[Stored records]
_ _ _

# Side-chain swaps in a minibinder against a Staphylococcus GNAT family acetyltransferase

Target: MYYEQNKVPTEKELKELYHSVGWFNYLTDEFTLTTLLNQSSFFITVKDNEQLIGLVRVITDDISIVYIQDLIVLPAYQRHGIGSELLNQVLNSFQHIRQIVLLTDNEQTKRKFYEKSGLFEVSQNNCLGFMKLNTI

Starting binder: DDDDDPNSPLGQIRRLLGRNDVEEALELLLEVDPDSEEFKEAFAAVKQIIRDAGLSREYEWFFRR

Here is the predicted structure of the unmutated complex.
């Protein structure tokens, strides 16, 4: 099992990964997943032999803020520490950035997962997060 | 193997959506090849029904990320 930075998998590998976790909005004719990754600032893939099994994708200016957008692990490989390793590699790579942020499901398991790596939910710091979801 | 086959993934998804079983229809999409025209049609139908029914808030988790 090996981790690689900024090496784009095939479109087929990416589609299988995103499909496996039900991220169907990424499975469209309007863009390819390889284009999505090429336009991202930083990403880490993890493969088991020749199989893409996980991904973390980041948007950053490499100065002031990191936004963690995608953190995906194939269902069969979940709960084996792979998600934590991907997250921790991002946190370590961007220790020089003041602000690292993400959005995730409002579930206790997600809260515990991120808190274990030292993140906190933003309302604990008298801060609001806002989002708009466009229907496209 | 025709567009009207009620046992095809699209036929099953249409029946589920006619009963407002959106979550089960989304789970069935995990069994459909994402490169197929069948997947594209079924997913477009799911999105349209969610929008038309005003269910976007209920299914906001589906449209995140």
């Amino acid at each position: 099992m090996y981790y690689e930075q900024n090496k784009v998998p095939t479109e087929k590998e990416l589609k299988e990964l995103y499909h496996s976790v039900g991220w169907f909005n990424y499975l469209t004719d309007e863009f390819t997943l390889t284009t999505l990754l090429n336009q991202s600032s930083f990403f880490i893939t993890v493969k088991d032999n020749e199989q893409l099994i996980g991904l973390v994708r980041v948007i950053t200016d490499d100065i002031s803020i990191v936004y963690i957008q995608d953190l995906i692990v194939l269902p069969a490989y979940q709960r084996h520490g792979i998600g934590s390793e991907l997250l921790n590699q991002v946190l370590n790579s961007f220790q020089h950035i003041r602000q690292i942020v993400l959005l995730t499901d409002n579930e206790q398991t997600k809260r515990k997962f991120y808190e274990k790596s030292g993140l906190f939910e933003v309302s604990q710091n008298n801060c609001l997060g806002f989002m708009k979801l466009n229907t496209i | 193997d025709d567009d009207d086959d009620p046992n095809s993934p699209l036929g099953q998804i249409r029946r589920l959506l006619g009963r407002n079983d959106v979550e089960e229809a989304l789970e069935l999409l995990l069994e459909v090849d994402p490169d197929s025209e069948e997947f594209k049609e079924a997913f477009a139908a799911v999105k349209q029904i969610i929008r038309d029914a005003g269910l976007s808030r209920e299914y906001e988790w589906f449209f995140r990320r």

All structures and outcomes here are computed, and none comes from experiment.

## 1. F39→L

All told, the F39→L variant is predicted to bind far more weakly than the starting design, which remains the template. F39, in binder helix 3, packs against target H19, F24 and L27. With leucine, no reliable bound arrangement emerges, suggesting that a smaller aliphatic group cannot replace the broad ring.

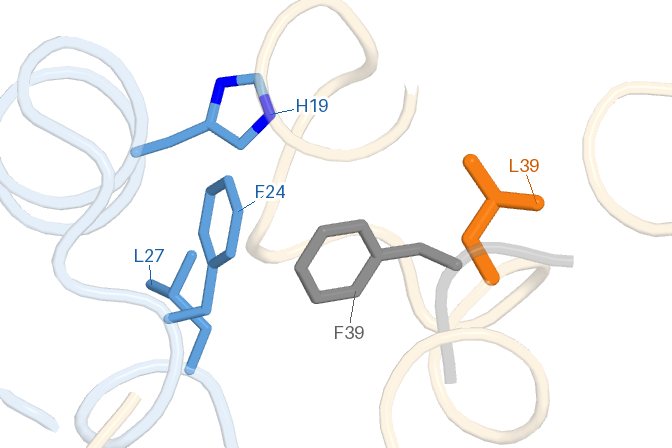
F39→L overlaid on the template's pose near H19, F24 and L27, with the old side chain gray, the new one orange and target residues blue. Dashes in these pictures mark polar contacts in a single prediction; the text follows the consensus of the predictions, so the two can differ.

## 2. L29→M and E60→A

_ _ _

▶ **What you should do**
All the records above need to be given again word for word. Skip the pictures.

▶ **Solution for this problem**
# Side-chain swaps in a minibinder against a Staphylococcus GNAT family acetyltransferase

Target: MYYEQNKVPTEKELKELYHSVGWFNYLTDEFTLTTLLNQSSFFITVKDNEQLIGLVRVITDDISIVYIQDLIVLPAYQRHGIGSELLNQVLNSFQHIRQIVLLTDNEQTKRKFYEKSGLFEVSQNNCLGFMKLNTI

Starting binder: DDDDDPNSPLGQIRRLLGRNDVEEALELLLEVDPDSEEFKEAFAAVKQIIRDAGLSREYEWFFRR

Here is the predicted structure of the unmutated complex.
């Protein structure tokens, strides 16, 4: 099992990964997943032999803020520490950035997962997060 | 193997959506090849029904990320 930075998998590998976790909005004719990754600032893939099994994708200016957008692990490989390793590699790579942020499901398991790596939910710091979801 | 086959993934998804079983229809999409025209049609139908029914808030988790 090996981790690689900024090496784009095939479109087929990416589609299988995103499909496996039900991220169907990424499975469209309007863009390819390889284009999505090429336009991202930083990403880490993890493969088991020749199989893409996980991904973390980041948007950053490499100065002031990191936004963690995608953190995906194939269902069969979940709960084996792979998600934590991907997250921790991002946190370590961007220790020089003041602000690292993400959005995730409002579930206790997600809260515990991120808190274990030292993140906190933003309302604990008298801060609001806002989002708009466009229907496209 | 025709567009009207009620046992095809699209036929099953249409029946589920006619009963407002959106979550089960989304789970069935995990069994459909994402490169197929069948997947594209079924997913477009799911999105349209969610929008038309005003269910976007209920299914906001589906449209995140």
């Amino acid at each position: 099992m090996y981790y690689e930075q900024n090496k784009v998998p095939t479109e087929k590998e990416l589609k299988e990964l995103y499909h496996s976790v039900g991220w169907f909005n990424y499975l469209t004719d309007e863009f390819t997943l390889t284009t999505l990754l090429n336009q991202s600032s930083f990403f880490i893939t993890v493969k088991d032999n020749e199989q893409l099994i996980g991904l973390v994708r980041v948007i950053t200016d490499d100065i002031s803020i990191v936004y963690i957008q995608d953190l995906i692990v194939l269902p069969a490989y979940q709960r084996h520490g792979i998600g934590s390793e991907l997250l921790n590699q991002v946190l370590n790579s961007f220790q020089h950035i003041r602000q690292i942020v993400l959005l995730t499901d409002n579930e206790q398991t997600k809260r515990k997962f991120y808190e274990k790596s030292g993140l906190f939910e933003v309302s604990q710091n008298n801060c609001l997060g806002f989002m708009k979801l466009n229907t496209i | 193997d025709d567009d009207d086959d009620p046992n095809s993934p699209l036929g099953q998804i249409r029946r589920l959506l006619g009963r407002n079983d959106v979550e089960e229809a989304l789970e069935l999409l995990l069994e459909v090849d994402p490169d197929s025209e069948e997947f594209k049609e079924a997913f477009a139908a799911v999105k349209q029904i969610i929008r038309d029914a005003g269910l976007s808030r209920e299914y906001e988790w589906f449209f995140r990320r």

All structures and outcomes here are computed, and none comes from experiment.

## 1. F39→L

All told, the F39→L variant is predicted to bind far more weakly than the starting design, which remains the template. F39, in binder helix 3, packs against target H19, F24 and L27. With leucine, no reliable bound arrangement emerges, suggesting that a smaller aliphatic group cannot replace the broad ring.

F39→L overlaid on the template's pose near H19, F24 and L27, with the old side chain gray, the new one orange and target residues blue. Dashes in these pictures mark polar contacts in a single prediction; the text follows the consensus of the predictions, so the two can differ.

## 2. L29→M and E60→A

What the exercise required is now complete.